Um ein Pragma aufzurufen, müssen wir es in die Datei importieren, die wir verwenden, und es mit dem Kommentar /** @jsx <PRAGMA_NAME> */ am Anfang der Datei aufrufen. Ihr JSX-Compiler weiß im Allgemeinen, was er mit diesem Kommentar tun soll (und Babel kann so konfiguriert werden, dass er global ist). Dies haben Sie vielleicht schon in Bibliotheken wie Emotion gesehen.

Ein <input>-Element mit dem Prop onEventInput={callback} führt die Funktion callback aus, wann immer ein Ereignis mit dem Namen 'input' ausgelöst wird. Sehen wir uns an, wie das für unser super-cool-input aussieht.

Der Code für das Pragma ist auf GitHub verfügbar.
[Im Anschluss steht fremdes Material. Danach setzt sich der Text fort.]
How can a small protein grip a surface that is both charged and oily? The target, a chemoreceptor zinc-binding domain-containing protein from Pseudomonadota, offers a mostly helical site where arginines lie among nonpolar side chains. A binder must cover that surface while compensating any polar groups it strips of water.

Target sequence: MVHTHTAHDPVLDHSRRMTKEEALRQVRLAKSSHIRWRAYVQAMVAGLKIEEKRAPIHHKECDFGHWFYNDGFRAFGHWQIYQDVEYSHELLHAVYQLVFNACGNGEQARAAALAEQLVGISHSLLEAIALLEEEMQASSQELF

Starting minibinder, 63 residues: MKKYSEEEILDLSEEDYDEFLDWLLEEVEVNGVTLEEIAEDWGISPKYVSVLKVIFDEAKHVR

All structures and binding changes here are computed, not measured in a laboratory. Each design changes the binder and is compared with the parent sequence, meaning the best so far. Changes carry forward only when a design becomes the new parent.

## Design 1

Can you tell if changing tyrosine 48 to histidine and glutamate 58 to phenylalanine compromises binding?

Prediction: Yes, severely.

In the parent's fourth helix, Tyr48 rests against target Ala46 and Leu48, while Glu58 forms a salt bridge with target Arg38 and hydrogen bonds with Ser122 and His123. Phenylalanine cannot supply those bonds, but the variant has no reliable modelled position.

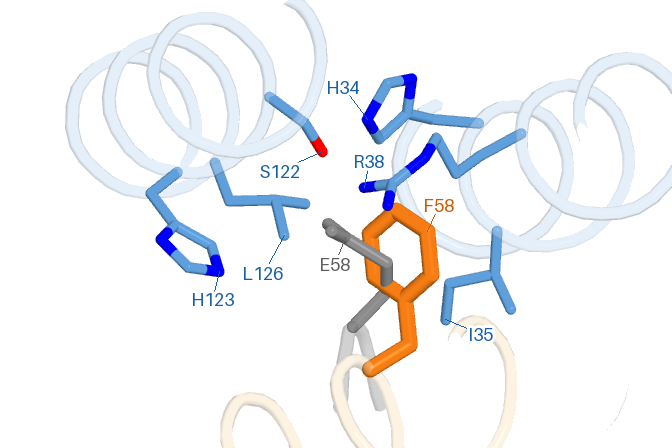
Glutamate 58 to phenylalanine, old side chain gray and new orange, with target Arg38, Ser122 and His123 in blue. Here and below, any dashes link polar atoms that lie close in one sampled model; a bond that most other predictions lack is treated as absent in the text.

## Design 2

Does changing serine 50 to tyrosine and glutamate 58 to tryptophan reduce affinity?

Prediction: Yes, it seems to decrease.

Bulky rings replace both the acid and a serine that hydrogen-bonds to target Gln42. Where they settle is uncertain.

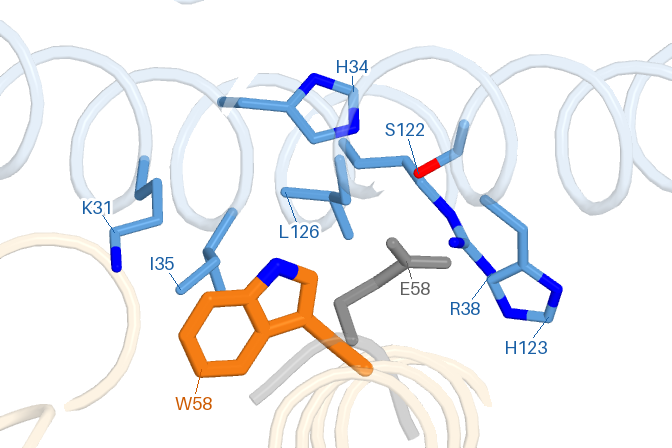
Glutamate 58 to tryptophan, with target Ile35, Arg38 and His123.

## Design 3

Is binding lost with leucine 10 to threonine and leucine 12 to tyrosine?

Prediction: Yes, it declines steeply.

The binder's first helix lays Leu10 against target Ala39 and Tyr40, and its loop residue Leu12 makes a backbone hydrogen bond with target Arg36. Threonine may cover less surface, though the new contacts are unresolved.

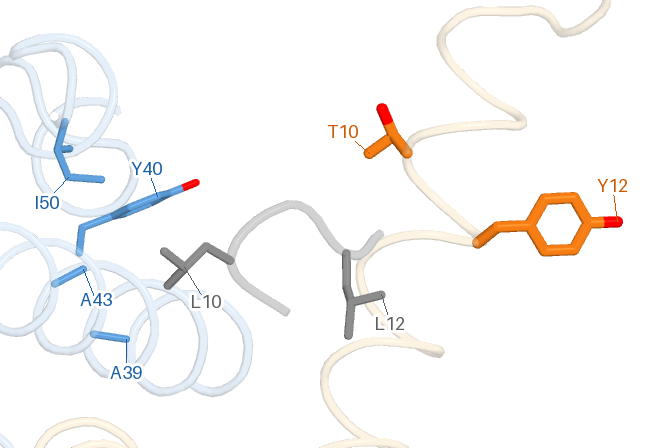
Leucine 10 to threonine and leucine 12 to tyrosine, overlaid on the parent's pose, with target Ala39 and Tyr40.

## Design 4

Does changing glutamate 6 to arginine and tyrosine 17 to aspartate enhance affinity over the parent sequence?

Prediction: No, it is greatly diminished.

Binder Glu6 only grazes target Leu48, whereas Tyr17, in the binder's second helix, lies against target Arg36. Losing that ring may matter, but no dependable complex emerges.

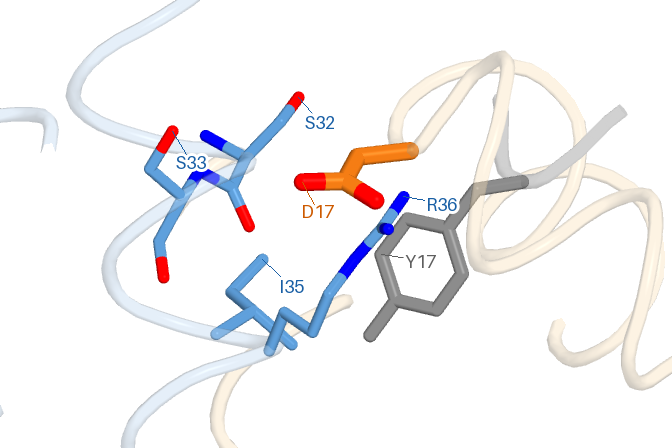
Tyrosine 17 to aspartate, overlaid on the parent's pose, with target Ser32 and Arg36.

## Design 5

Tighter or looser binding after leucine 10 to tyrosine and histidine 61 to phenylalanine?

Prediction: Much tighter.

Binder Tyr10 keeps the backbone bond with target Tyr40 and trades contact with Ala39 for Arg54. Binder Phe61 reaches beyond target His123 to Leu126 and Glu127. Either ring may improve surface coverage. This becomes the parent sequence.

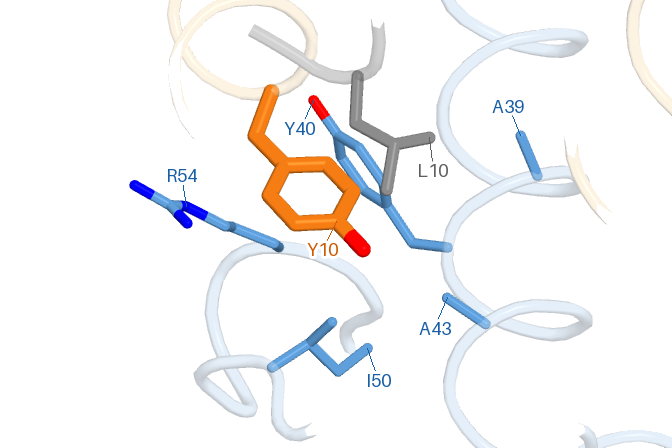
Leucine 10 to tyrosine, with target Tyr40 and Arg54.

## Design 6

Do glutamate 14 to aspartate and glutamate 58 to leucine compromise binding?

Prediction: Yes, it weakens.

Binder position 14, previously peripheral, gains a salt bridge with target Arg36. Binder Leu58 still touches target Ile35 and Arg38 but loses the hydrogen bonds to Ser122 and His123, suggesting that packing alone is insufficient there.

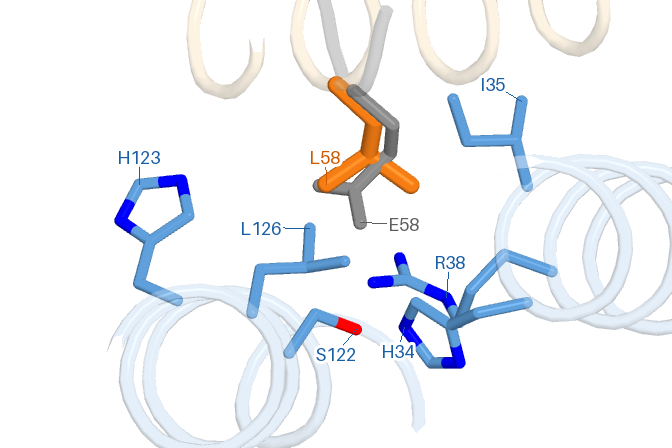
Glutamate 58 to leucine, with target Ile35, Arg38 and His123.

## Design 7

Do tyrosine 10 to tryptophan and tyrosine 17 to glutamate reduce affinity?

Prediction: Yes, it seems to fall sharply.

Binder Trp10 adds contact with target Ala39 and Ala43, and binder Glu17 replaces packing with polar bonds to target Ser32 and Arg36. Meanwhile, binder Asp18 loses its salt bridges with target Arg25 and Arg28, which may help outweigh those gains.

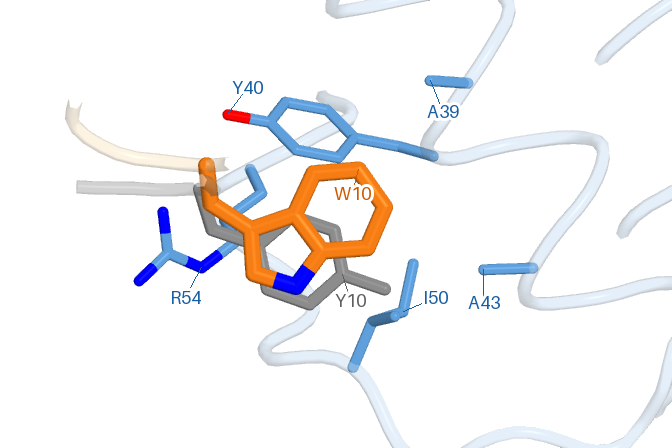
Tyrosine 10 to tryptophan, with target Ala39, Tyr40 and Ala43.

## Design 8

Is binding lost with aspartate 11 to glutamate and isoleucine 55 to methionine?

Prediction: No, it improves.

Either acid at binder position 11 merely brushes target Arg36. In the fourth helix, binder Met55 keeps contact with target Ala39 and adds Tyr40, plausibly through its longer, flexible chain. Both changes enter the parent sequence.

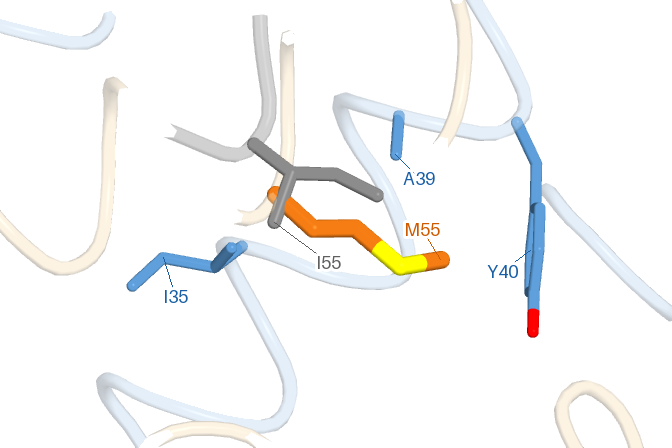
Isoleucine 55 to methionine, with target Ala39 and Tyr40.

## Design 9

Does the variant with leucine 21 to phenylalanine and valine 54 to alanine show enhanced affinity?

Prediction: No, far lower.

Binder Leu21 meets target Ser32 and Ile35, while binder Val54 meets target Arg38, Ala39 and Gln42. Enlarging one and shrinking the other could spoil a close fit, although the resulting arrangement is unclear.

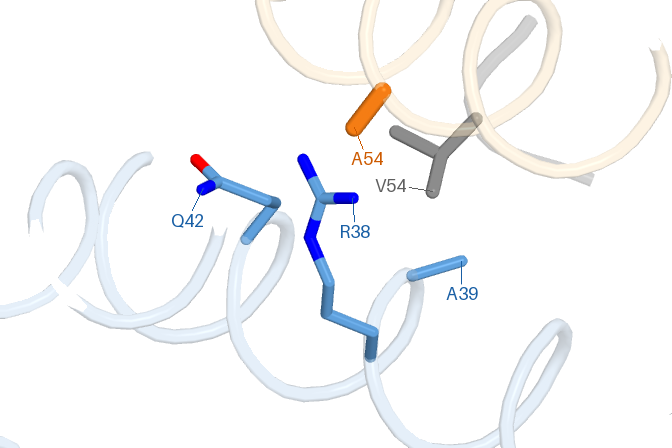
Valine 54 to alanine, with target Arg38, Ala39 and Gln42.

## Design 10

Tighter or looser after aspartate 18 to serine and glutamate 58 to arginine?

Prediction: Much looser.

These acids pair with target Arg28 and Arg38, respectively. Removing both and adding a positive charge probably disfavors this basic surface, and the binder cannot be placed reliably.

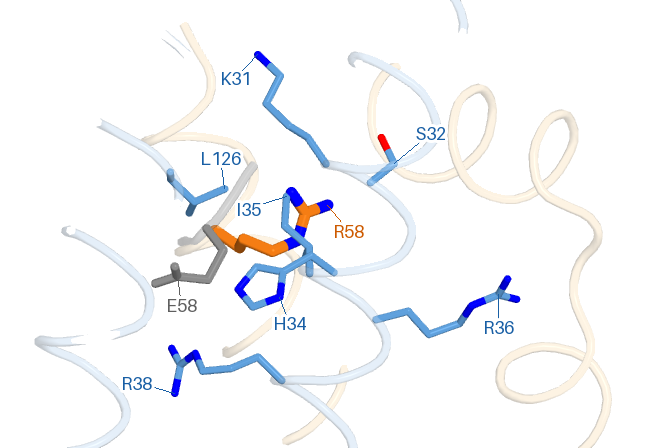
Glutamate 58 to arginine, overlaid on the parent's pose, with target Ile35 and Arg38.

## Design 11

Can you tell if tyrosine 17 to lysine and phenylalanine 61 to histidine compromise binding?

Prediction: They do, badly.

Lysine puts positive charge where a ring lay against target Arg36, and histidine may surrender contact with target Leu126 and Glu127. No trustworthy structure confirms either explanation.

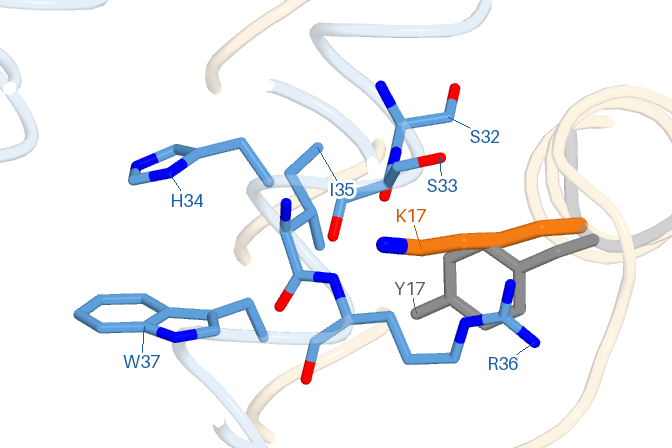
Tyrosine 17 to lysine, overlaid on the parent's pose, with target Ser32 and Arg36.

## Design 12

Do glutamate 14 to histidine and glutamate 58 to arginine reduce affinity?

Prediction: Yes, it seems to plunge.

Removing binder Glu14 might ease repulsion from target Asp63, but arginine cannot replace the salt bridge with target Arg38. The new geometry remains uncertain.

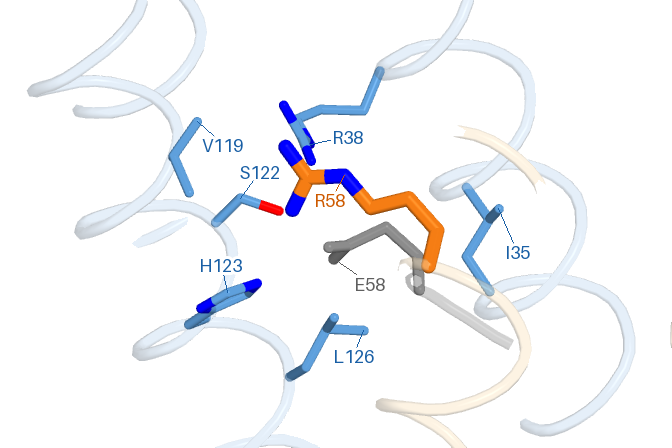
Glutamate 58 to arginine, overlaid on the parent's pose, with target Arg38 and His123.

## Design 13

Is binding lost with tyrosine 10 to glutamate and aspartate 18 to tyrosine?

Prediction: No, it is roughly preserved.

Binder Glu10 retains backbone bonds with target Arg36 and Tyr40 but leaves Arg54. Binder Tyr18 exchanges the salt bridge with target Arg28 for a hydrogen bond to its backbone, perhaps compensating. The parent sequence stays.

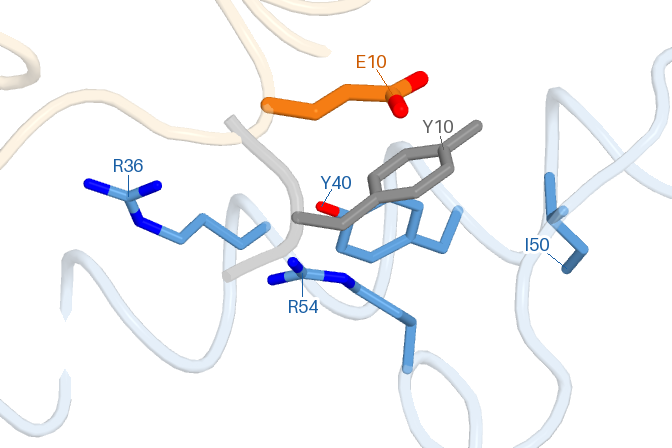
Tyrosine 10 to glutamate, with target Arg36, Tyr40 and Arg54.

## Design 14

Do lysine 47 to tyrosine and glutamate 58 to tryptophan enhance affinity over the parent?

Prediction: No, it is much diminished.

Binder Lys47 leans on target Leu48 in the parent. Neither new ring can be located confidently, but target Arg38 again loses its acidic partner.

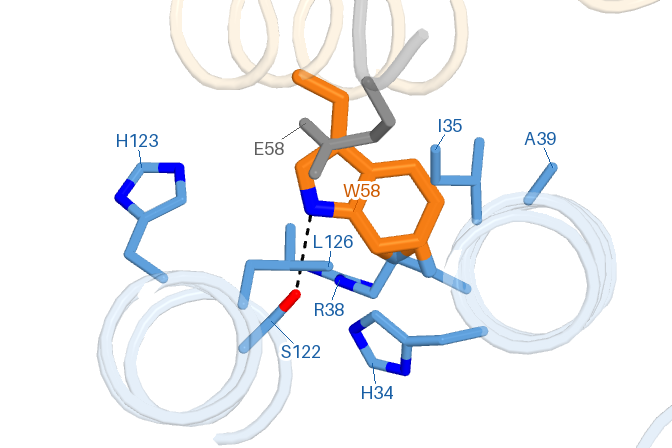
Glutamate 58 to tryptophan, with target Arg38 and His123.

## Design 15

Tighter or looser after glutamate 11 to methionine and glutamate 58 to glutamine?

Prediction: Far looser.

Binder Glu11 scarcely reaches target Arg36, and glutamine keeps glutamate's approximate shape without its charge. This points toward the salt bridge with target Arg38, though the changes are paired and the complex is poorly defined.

Wenn Sie sich an native Eigenschaften statt an React-Props binden möchten, können Sie react-bind-properties verwenden. Lassen Sie uns das kurz betrachten.

import React from 'react'

/**
 * Convert a string from camelCase to kebab-case
 * @param {string} string - The base string (ostensibly camelCase)
 * @return {string} - A kebab-case string
 */
const toKebabCase = string => string.replace(/([a-z0-9]|(?=[A-Z]))([A-Z])/g, '$1-$2').toLowerCase()

/** @type {Symbol} - Used to save reference to active listeners */
const listeners = Symbol('jsx-native-events/event-listeners')

const eventPattern = /^onEvent/

export default function jsx (type, props, ...children) {
  // Make a copy of the props object
  const newProps = { ...props }
  if (typeof type === 'string') {
    newProps.ref = (element) => {
      // Merge existing ref prop
      if (props && props.ref) {
        if (typeof props.ref === 'function') {
          props.ref(element)
        } else if (typeof props.ref === 'object') {
          props.ref.current = element
        }
      }

      if (element) {
        if (props) {
          const keys = Object.keys(props)
          /** Get all keys that have the `onEvent` prefix */
          keys
            .filter(key => key.match(eventPattern))
            .map(key => ({
              key,
              eventName: toKebabCase(
                key.replace('onEvent', '')
              ).replace('-', '')
            })
          )
          .map(({ eventName, key }) => {
            /** Add the listeners Map if not present */
            if (!element[listeners]) {
              element[listeners] = new Map()
            }

            /** If the listener hasn't be attached, attach it */
            if (!element[listeners].has(eventName)) {
              element.addEventListener(eventName, props[key])
              /** Save a reference to avoid listening to the same value twice */
              element[listeners].set(eventName, props[key])
            }
          })
        }
      }
    }
  }
  
  return React.createElement.apply(null, [type, newProps, ...children])
}

Im Wesentlichen konvertiert dieser Code alle vorhandenen Props mit dem Präfix onEvent und transformiert sie in einen Ereignisnamen, nimmt den Wert, der an diesen Prop übergeben wird (vermutlich eine Funktion mit der Signatur (e: Event) => void) und fügt ihn als Ereignis-Listener zur Elementinstanz hinzu.

Ausblick

Zum Zeitpunkt des Schreibens hat React kürzlich Version 17 veröffentlicht. Das React-Team hatte ursprünglich geplant, Verbesserungen für die Kompatibilität mit Custom Elements zu veröffentlichen; leider scheinen diese Pläne auf Version 18 verschoben worden zu sein.

Bis dahin wird es etwas mehr Aufwand erfordern, alle Funktionen, die Custom Elements bieten, mit React zu nutzen. Hoffentlich wird das React-Team die Unterstützung weiter verbessern, um die Lücke zwischen React und der Webplattform zu schließen.